SINTANG, KN – Anggota DPRD Kabupaten Sintang, Chomaen Wahab, mengimbau masyarakat agar tidak panik menyikapi isu kelangkaan Bahan Bakar Minyak (BBM) yang belakangan ini menjadi perhatian di sejumlah wilayah. Ia menegaskan bahwa kepanikan justru dapat memperburuk situasi, terutama dengan munculnya aksi pembelian berlebihan yang berpotensi menimbulkan antrean panjang di SPBU.
Menurut Chomaen Wahab, masyarakat diharapkan tetap tenang dan bijak dalam menggunakan BBM sesuai kebutuhan.
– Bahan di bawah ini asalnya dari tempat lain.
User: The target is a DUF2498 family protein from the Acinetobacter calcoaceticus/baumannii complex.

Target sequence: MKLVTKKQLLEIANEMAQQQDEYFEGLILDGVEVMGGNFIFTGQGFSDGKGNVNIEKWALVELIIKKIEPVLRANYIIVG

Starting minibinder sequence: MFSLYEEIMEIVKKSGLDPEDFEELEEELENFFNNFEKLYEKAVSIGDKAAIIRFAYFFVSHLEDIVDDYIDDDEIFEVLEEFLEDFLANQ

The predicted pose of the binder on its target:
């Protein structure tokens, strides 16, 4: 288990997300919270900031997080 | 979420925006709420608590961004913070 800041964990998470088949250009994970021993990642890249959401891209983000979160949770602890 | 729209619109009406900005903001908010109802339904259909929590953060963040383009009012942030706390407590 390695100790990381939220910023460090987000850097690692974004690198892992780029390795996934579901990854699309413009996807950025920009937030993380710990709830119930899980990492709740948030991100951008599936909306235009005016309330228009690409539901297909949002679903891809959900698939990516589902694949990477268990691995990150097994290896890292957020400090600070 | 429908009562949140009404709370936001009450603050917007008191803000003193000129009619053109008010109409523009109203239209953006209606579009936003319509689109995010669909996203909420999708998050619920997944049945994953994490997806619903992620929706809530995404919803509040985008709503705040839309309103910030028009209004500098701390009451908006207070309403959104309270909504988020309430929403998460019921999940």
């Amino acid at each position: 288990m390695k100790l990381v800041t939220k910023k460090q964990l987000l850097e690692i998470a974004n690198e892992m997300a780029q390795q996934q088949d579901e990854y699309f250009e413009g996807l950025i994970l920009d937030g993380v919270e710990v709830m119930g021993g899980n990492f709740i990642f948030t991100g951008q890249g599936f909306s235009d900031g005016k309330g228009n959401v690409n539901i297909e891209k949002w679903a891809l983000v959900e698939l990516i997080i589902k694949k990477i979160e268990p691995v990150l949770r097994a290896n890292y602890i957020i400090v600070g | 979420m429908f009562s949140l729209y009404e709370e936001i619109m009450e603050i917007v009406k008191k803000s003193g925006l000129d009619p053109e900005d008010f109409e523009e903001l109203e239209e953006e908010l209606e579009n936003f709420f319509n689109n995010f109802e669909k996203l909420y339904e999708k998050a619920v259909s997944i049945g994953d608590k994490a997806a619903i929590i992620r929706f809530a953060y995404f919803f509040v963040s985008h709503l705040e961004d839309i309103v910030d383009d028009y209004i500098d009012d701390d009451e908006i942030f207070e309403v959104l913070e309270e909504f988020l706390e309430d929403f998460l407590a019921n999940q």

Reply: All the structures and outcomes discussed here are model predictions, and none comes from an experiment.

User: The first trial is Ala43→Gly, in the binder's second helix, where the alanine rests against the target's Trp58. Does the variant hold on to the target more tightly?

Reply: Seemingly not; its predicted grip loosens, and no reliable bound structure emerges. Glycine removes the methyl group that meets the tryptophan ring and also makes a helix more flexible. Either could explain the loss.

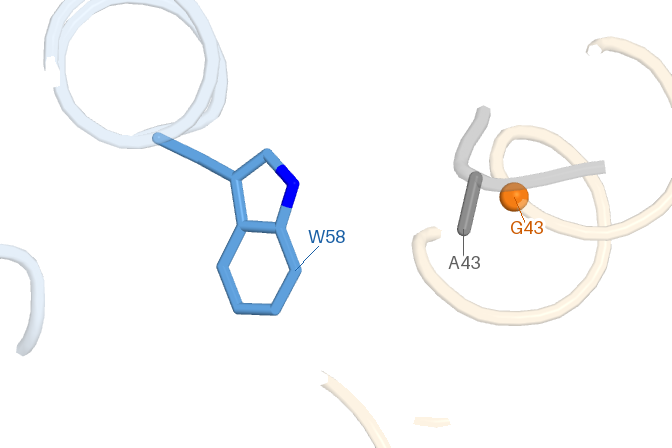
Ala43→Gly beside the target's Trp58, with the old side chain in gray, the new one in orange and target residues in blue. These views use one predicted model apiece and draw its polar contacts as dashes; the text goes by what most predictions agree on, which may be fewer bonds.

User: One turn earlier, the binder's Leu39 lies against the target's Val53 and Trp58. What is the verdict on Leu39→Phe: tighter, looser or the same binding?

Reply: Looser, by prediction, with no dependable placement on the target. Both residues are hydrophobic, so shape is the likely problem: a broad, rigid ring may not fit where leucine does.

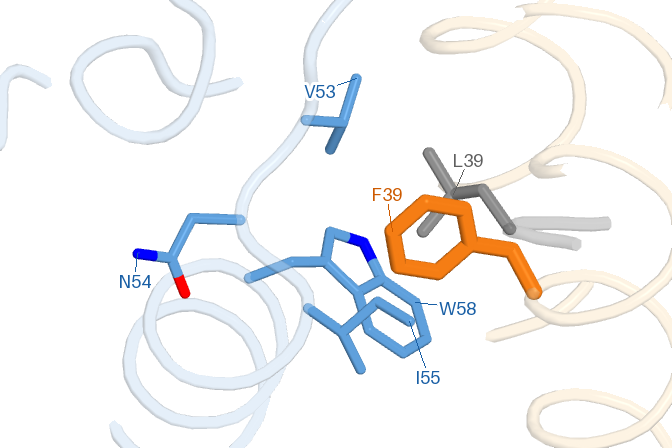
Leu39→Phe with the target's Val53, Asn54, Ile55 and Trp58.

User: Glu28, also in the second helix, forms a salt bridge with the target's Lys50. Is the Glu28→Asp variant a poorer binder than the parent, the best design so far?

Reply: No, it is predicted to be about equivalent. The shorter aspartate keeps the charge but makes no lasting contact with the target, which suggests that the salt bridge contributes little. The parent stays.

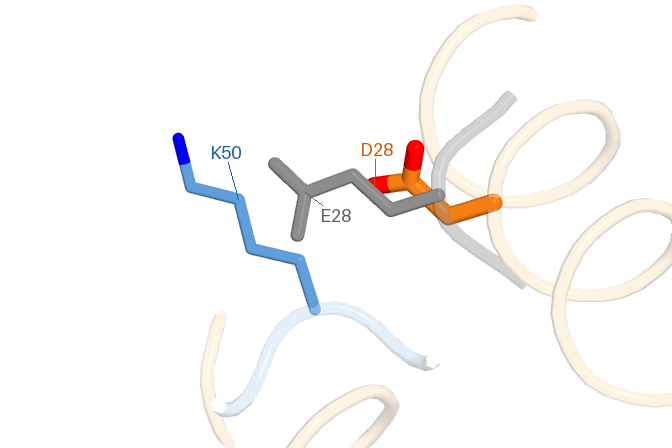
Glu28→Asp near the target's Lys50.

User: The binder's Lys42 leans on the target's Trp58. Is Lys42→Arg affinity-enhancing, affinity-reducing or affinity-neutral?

Ia menilai bahwa distribusi BBM pada dasarnya masih berjalan, meskipun terdapat kendala di beberapa titik yang menyebabkan keterlambatan pasokan.
“Kami meminta masyarakat untuk tidak panik. Gunakan BBM sesuai kebutuhan, jangan melakukan pembelian secara berlebihan karena hal tersebut justru dapat memperparah kondisi di lapangan,” ujarnya, Kamis 19 Maret 2026.
Ia juga mengingatkan bahwa fenomena panic buying dapat menyebabkan ketidakseimbangan distribusi, sehingga masyarakat lain yang benar-benar membutuhkan justru kesulitan mendapatkan BBM. Oleh karena itu, kesadaran kolektif sangat diperlukan agar ketersediaan BBM dapat merata.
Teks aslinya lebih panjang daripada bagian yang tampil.